Please write out, exactly as given, every line of the entries below up to and including the line with "This is the".
** Opening SOURCE MATERIAL block **
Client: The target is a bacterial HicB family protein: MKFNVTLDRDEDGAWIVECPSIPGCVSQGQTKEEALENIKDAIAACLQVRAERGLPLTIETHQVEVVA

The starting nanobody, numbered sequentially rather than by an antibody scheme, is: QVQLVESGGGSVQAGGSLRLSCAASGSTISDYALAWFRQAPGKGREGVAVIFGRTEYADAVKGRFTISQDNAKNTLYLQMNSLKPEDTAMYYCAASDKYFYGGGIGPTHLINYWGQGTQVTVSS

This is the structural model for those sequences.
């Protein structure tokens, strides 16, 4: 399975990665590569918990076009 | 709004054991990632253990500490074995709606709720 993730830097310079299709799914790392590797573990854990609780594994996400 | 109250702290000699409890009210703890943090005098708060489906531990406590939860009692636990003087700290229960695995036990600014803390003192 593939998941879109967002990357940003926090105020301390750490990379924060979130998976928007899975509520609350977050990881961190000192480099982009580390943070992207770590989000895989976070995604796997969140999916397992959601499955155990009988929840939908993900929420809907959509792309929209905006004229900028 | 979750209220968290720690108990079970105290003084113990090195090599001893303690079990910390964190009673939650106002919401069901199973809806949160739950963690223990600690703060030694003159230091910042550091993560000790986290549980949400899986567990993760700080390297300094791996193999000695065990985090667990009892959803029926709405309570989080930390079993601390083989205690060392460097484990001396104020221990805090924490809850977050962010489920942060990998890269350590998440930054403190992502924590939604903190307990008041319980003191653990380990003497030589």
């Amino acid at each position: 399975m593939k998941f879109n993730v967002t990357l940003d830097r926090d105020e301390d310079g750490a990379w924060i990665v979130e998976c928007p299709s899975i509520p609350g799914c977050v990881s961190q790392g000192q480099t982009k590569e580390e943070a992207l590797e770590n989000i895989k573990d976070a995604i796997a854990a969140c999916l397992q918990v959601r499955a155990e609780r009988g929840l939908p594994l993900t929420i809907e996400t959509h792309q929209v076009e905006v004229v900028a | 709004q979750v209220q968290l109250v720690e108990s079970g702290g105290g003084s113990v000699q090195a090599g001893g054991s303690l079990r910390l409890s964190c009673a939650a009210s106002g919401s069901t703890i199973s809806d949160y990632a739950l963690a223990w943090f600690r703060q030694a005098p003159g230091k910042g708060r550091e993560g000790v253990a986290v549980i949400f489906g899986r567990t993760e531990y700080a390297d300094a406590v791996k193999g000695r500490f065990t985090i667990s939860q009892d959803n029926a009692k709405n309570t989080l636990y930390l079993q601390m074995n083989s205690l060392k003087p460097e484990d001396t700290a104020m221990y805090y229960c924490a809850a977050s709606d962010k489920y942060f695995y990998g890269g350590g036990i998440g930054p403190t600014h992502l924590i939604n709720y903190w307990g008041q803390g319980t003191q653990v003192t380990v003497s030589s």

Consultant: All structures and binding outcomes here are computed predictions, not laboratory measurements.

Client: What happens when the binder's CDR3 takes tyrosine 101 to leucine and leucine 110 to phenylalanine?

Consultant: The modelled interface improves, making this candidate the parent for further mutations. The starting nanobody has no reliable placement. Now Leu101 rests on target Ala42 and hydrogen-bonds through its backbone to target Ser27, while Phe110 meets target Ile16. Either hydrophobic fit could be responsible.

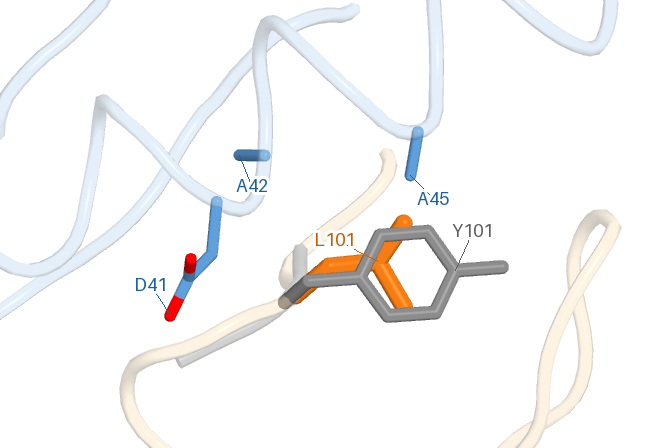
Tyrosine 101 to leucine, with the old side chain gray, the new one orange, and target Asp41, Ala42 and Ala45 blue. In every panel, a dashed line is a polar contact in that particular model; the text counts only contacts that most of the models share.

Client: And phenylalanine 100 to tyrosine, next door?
** Closing SOURCE MATERIAL block **
*TASK ANSWER:*
Client: The target is a bacterial HicB family protein: MKFNVTLDRDEDGAWIVECPSIPGCVSQGQTKEEALENIKDAIAACLQVRAERGLPLTIETHQVEVVA

The starting nanobody, numbered sequentially rather than by an antibody scheme, is: QVQLVESGGGSVQAGGSLRLSCAASGSTISDYALAWFRQAPGKGREGVAVIFGRTEYADAVKGRFTISQDNAKNTLYLQMNSLKPEDTAMYYCAASDKYFYGGGIGPTHLINYWGQGTQVTVSS

This is the structural model for those sequences.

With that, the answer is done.